In Heavy Drinking: The Myth of Alcoholism as a Disease Herbert Fingarette, a professor at the University of California and a consultant on alcoholism and addiction to the World Health Organization, dismissed fifty years of research on the neurological and biochemical nature of alcoholism with this statement: "No leading research authorities accept the classic disease concept." In The Diseasing of America: Addiction Treatment Out of Control psychologist Stanton Peele argued that disease definitions actually "undermine the individual's obligations to control behavior and to answer for misconduct."
Popular writers quickly latched on to the behaviorist trend. Audrey Kishline, a moderate drinker who believes she was mistakenly diagnosed as an alcoholic, observed in Moderate Drinking, "The act of lifting a drink to your lips too often is not a 'disease.' Drinking too much is a behavior, something that a problem drinker does, not something that he or she has."
As concepts such as "moderation," "responsible drinking," and "maladaptive habits" caught the public's imagination, society as a whole became less tolerant of alcoholics and their "misbehaviors." Changing attitudes toward alcoholics were reflected clearly in the increasingly popular use of the word abuse.* Beginning in the 1980s, government agencies charged with overseeing alcohol education and treatment programs abandoned the word alcoholism in favor of the term alcohol abuse and, more recently, substance abuse. In recent years the word alcoholism seems to have disappeared from official language while the term substance abuse has become as familiar as Budweiser's trio of frogs.

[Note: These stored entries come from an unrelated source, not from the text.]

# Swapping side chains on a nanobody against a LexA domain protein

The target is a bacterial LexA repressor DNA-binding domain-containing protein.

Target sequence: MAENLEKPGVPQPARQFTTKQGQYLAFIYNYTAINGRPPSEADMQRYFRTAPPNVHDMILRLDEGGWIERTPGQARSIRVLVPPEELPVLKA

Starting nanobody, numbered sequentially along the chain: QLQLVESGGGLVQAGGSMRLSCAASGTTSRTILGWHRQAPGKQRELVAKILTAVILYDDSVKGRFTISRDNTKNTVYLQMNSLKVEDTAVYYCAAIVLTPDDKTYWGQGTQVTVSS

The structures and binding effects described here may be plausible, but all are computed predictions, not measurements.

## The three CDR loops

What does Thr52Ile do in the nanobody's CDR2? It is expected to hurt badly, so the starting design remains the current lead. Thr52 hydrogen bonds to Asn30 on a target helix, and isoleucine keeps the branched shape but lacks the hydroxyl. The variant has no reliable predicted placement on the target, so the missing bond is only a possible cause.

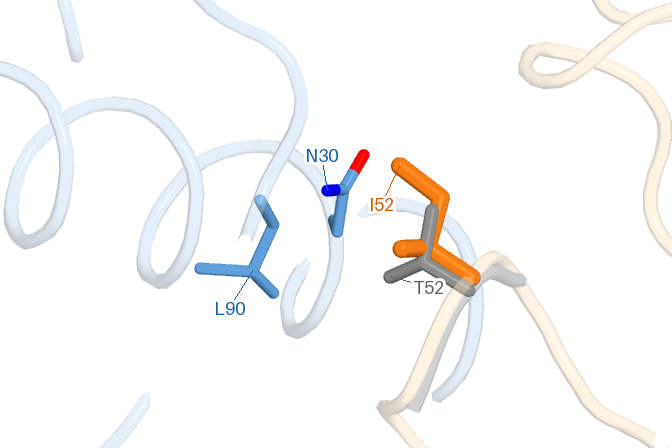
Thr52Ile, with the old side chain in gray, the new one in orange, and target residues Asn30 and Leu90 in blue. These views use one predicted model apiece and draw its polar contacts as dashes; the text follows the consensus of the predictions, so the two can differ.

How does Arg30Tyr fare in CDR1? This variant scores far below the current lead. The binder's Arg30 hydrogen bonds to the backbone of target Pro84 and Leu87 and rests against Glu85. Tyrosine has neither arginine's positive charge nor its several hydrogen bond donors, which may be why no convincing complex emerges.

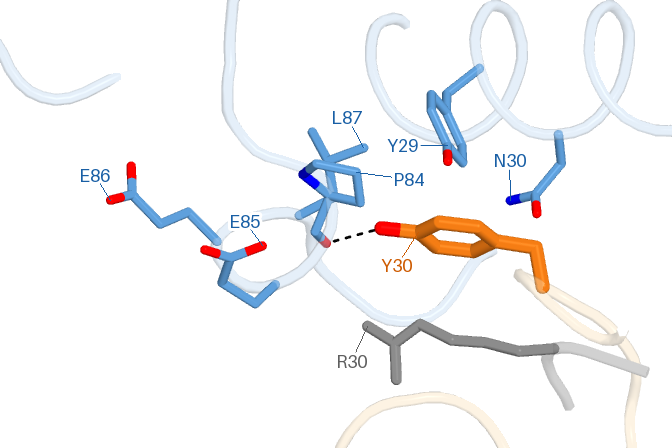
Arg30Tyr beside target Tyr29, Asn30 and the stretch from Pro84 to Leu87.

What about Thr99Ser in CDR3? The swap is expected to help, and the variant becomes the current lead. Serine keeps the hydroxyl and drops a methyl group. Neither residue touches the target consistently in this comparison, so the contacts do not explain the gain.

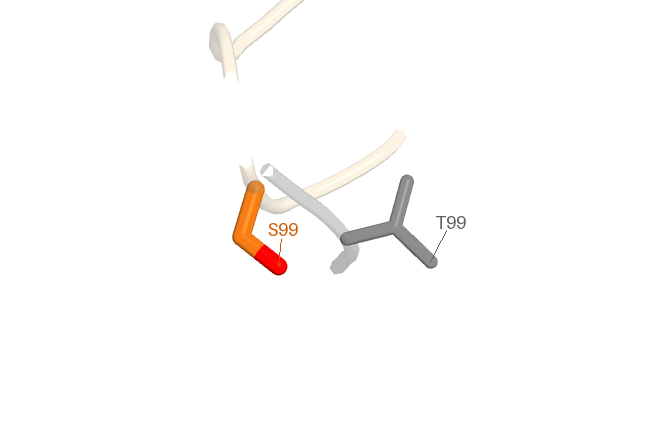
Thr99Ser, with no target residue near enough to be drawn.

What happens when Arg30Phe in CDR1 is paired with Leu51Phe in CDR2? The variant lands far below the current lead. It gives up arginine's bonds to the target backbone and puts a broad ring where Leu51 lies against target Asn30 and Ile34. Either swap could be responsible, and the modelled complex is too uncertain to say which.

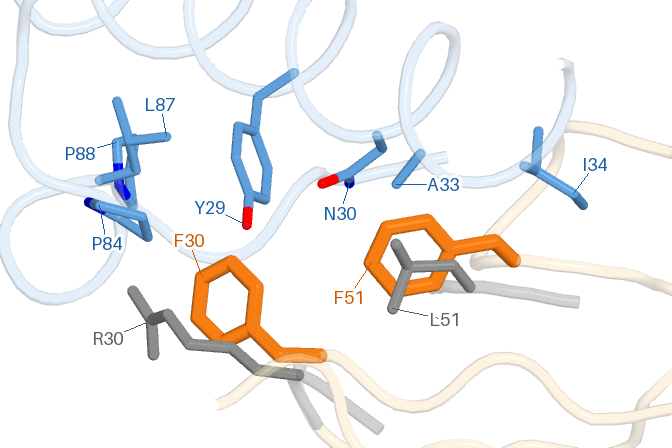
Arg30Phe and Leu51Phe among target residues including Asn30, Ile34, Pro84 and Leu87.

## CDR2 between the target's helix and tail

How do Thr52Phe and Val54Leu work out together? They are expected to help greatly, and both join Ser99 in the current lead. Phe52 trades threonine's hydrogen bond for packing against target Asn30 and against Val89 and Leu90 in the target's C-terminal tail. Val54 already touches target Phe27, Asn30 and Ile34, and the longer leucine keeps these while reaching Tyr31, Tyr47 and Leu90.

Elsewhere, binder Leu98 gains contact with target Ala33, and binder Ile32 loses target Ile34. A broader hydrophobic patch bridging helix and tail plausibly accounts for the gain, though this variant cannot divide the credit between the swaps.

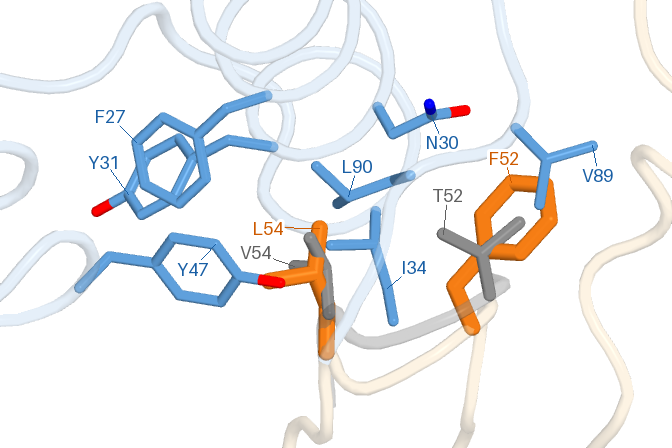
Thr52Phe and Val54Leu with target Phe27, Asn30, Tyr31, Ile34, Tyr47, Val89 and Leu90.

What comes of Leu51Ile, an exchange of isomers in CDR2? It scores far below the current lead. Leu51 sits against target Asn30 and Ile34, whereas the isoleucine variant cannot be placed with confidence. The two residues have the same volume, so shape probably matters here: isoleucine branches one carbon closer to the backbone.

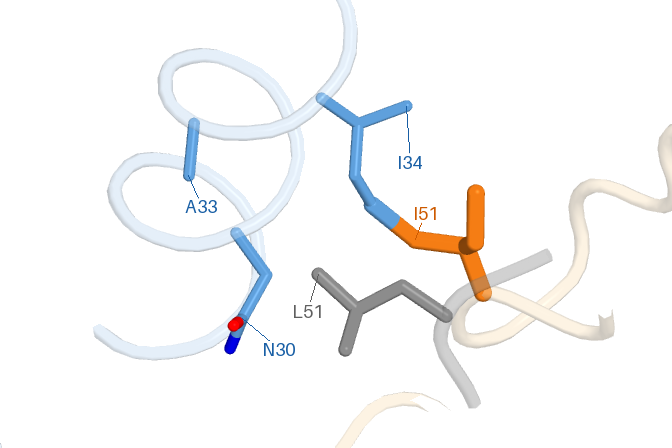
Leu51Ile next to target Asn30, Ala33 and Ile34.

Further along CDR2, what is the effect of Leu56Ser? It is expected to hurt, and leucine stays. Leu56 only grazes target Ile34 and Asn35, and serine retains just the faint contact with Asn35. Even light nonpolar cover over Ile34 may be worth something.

As alcoholism gradually became linked in the public mind with alcohol "abuse," efforts to teach "irresponsible" and "abusive" drinkers how to moderate their drinking grew in popularity. Critics of the disease concept argued vehemently that controlled-drinking therapy--tellingly translated as "behavioral self-control"--should be considered a valid alternative to lifelong abstinence. In the 1990s "harm reduction" programs such as DrinkWise, S.M.A.R.T., and Moderation Management expanded to the point where a 1997 U.S. News and World Report article predicted that controlled-drinking programs would someday "be as commonplace as Weight Watchers and Smokenders."